▶ The task
Whenever the word "model" appears in a line of the data below, copy that line.

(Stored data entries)
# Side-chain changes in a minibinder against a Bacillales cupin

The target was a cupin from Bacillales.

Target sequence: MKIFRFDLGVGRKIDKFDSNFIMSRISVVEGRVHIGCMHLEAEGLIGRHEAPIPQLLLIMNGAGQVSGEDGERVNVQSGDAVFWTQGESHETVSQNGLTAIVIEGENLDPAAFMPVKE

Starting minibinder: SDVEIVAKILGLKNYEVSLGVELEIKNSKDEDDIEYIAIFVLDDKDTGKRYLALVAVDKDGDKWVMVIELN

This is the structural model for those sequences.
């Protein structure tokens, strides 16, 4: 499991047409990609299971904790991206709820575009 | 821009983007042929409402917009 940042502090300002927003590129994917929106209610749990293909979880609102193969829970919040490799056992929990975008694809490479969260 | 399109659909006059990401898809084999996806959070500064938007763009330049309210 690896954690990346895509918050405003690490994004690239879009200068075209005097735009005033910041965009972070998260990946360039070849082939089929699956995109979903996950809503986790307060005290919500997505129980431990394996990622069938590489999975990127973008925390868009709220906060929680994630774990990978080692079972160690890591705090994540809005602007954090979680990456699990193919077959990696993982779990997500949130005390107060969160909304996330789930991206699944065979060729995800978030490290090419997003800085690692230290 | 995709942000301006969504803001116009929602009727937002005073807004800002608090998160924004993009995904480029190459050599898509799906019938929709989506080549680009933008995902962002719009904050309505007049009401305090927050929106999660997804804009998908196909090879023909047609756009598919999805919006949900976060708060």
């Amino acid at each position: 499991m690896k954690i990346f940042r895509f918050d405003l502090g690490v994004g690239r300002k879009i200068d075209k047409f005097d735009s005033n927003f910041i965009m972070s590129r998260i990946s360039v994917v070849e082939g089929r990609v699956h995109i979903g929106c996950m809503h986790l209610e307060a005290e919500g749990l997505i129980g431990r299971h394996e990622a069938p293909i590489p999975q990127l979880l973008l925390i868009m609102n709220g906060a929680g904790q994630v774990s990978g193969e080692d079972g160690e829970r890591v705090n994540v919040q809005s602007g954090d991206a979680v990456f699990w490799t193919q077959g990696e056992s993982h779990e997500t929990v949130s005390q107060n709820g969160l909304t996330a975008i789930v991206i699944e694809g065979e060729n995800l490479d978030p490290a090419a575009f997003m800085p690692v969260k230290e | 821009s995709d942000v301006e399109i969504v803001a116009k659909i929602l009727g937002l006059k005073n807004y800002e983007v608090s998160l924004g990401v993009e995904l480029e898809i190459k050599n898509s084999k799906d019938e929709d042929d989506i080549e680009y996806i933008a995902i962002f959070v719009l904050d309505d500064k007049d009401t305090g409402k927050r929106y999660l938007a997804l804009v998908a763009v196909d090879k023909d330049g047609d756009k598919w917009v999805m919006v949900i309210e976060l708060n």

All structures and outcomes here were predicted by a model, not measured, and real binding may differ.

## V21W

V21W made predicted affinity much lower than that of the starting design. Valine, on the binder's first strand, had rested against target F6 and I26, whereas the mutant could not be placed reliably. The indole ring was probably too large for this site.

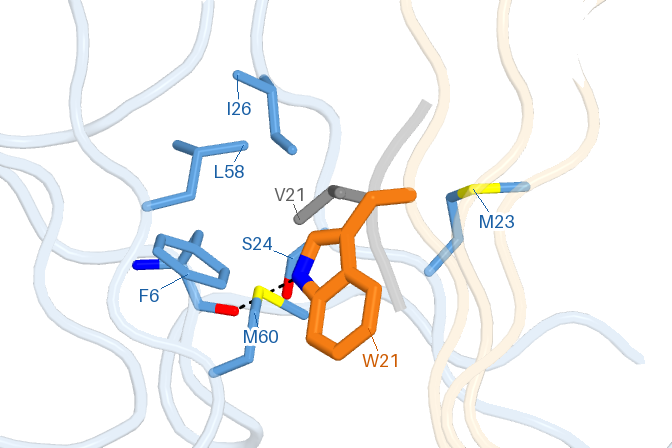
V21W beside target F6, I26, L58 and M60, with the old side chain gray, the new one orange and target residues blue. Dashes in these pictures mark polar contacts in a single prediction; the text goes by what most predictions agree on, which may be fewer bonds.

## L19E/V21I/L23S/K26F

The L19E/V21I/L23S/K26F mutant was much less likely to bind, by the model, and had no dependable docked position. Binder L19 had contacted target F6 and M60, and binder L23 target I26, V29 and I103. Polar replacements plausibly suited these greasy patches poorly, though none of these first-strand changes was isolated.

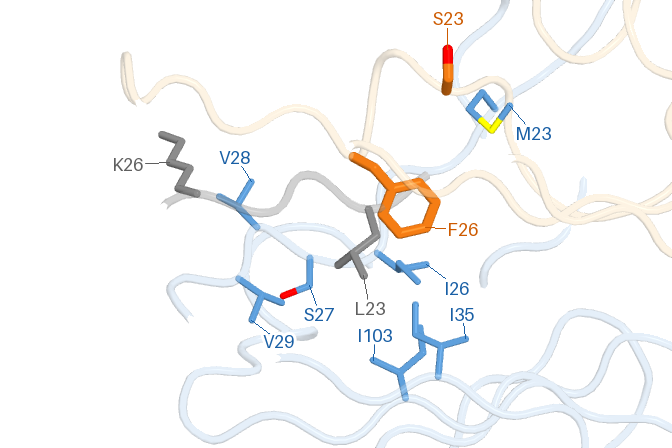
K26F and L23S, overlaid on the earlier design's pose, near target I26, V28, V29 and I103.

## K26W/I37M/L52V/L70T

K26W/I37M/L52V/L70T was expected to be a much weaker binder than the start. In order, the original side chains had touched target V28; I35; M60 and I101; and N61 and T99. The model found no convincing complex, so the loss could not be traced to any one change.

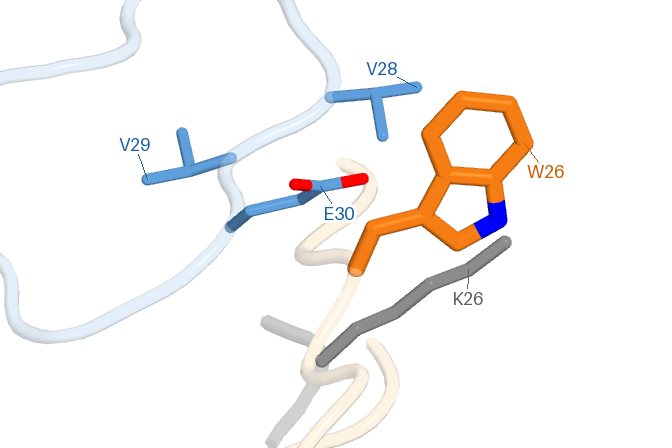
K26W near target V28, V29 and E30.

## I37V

▶ Result of this task
This is the structural model for those sequences.
All structures and outcomes here were predicted by a model, not measured, and real binding may differ.
The L19E/V21I/L23S/K26F mutant was much less likely to bind, by the model, and had no dependable docked position. Binder L19 had contacted target F6 and M60, and binder L23 target I26, V29 and I103. Polar replacements plausibly suited these greasy patches poorly, though none of these first-strand changes was isolated.
K26W/I37M/L52V/L70T was expected to be a much weaker binder than the start. In order, the original side chains had touched target V28; I35; M60 and I101; and N61 and T99. The model found no convincing complex, so the loss could not be traced to any one change.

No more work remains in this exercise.